#### Data provided

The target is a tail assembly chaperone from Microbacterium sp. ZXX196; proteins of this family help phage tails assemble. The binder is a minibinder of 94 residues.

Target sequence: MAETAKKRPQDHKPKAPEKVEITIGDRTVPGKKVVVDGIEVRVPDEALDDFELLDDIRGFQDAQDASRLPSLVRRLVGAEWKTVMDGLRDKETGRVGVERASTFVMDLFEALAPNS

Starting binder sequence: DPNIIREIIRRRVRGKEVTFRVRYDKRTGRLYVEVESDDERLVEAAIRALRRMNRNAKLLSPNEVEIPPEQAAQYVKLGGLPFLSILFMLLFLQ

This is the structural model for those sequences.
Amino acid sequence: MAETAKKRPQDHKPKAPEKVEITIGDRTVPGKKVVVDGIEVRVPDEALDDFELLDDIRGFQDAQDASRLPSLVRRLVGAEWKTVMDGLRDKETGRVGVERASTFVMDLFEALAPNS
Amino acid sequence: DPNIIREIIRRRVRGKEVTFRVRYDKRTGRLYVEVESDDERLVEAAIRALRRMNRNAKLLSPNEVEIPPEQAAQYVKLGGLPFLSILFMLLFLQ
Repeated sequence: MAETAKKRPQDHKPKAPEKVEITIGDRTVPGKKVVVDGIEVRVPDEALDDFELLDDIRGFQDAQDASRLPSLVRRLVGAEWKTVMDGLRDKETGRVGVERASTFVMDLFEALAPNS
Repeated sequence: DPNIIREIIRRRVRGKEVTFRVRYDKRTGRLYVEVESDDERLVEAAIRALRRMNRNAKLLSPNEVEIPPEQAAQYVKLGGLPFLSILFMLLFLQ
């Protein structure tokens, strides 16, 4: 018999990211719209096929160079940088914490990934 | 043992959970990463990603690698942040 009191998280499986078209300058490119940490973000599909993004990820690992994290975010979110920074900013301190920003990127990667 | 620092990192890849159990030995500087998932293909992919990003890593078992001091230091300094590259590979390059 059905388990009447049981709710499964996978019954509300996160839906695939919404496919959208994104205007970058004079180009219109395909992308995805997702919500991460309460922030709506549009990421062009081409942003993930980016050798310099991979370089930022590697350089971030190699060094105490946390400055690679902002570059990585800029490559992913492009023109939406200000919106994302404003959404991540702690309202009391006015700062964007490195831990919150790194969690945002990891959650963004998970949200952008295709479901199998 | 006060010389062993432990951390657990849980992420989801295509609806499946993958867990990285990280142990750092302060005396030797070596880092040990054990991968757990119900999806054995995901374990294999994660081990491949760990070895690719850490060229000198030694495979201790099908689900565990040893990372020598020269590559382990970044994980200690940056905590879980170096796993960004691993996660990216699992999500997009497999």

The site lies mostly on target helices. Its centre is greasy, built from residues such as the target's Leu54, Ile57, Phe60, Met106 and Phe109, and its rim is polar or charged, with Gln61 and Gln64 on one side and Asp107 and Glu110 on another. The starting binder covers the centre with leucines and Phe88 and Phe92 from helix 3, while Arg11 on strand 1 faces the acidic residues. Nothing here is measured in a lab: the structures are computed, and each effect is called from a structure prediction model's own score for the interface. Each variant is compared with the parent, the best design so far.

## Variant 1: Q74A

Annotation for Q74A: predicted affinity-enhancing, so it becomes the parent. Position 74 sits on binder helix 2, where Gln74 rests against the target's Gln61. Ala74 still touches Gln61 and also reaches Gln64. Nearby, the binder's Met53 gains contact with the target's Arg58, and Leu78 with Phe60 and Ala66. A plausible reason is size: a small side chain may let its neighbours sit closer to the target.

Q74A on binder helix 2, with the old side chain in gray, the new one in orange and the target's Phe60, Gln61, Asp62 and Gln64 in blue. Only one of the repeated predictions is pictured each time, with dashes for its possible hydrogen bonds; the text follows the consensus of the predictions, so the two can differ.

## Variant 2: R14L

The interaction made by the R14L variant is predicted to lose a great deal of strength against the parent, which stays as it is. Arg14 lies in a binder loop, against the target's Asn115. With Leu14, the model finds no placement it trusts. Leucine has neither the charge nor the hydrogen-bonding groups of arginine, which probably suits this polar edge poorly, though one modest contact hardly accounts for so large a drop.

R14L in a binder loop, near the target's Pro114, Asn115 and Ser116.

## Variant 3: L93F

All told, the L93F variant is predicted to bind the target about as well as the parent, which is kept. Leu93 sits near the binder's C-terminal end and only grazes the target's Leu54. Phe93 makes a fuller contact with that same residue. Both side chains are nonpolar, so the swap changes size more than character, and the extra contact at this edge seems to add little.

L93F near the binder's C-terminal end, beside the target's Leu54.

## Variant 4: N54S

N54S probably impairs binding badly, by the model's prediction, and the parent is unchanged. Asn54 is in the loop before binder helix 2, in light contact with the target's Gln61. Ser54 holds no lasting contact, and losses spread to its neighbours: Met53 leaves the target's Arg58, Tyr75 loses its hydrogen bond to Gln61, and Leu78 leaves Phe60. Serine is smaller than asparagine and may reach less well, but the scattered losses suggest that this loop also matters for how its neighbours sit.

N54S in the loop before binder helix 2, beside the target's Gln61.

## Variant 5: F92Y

########
#### Data provided

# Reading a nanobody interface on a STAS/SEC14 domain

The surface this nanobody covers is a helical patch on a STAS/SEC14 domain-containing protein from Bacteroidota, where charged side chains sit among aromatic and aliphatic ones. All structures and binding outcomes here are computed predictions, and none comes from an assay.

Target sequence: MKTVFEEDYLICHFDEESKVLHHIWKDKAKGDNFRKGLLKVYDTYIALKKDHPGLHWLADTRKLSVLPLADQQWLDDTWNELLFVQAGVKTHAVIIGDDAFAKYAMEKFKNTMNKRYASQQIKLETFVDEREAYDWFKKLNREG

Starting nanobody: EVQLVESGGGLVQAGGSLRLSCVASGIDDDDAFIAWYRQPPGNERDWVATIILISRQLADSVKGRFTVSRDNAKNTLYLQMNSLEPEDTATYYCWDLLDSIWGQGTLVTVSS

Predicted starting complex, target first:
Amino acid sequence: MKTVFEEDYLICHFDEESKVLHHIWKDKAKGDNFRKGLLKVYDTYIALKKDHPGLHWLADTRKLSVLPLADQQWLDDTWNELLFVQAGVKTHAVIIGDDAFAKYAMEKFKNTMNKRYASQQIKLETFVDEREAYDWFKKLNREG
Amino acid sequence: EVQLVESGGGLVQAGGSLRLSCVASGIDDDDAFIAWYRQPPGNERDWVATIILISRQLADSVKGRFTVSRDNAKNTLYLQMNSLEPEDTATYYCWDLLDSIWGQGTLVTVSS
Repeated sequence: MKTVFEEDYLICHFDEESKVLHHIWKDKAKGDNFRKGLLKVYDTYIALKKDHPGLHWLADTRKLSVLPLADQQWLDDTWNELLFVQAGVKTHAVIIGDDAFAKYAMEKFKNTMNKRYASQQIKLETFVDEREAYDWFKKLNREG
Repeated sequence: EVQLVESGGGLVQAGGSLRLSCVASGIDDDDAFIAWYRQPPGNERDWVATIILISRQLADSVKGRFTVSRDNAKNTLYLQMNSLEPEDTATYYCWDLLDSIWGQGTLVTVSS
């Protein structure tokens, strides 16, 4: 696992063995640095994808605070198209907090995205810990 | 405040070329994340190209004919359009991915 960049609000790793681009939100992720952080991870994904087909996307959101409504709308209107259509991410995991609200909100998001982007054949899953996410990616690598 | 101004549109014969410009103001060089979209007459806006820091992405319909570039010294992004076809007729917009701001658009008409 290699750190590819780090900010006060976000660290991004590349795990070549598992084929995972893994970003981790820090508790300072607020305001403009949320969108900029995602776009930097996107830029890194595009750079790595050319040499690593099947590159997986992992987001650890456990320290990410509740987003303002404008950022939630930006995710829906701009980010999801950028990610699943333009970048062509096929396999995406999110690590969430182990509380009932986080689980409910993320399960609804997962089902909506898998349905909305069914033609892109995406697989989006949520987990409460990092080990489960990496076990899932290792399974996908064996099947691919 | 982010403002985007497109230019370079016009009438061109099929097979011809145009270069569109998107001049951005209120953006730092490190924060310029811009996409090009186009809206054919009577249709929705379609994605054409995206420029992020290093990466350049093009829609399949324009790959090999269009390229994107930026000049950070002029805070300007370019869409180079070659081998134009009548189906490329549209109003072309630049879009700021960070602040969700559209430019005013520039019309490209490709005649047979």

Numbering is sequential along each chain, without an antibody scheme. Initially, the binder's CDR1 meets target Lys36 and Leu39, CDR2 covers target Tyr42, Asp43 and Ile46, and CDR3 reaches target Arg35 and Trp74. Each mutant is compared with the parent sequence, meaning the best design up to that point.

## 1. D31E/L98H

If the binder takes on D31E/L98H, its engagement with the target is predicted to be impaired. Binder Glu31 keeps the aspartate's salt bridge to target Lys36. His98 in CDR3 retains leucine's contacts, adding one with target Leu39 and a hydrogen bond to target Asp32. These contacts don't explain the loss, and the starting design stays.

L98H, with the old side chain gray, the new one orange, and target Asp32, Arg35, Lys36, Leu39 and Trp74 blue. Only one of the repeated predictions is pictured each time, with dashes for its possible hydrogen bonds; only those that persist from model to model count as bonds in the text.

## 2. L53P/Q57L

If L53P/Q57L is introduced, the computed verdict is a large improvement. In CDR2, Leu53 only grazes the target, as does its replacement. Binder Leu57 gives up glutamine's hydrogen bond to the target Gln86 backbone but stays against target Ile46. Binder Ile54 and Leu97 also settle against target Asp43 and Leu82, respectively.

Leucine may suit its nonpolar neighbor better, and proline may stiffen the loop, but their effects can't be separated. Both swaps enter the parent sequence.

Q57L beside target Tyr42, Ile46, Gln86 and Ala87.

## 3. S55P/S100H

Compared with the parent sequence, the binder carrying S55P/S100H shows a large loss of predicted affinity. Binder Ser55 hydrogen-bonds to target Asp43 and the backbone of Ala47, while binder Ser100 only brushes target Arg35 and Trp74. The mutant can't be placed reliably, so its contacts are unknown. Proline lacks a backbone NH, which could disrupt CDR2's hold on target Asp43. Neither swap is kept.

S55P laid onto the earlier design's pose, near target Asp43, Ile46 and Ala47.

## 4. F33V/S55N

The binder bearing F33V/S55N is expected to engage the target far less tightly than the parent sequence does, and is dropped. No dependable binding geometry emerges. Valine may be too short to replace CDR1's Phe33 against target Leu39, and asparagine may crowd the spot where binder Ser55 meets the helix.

########

• **What to do**
Above are the entries. Output exactly the lines beginning with the line that has "L93F near the" and ending with the line that has "## Variant 5: F92Y".

• **Final answer**
L93F near the binder's C-terminal end, beside the target's Leu54.

## Variant 4: N54S

N54S probably impairs binding badly, by the model's prediction, and the parent is unchanged. Asn54 is in the loop before binder helix 2, in light contact with the target's Gln61. Ser54 holds no lasting contact, and losses spread to its neighbours: Met53 leaves the target's Arg58, Tyr75 loses its hydrogen bond to Gln61, and Leu78 leaves Phe60. Serine is smaller than asparagine and may reach less well, but the scattered losses suggest that this loop also matters for how its neighbours sit.

N54S in the loop before binder helix 2, beside the target's Gln61.

## Variant 5: F92Y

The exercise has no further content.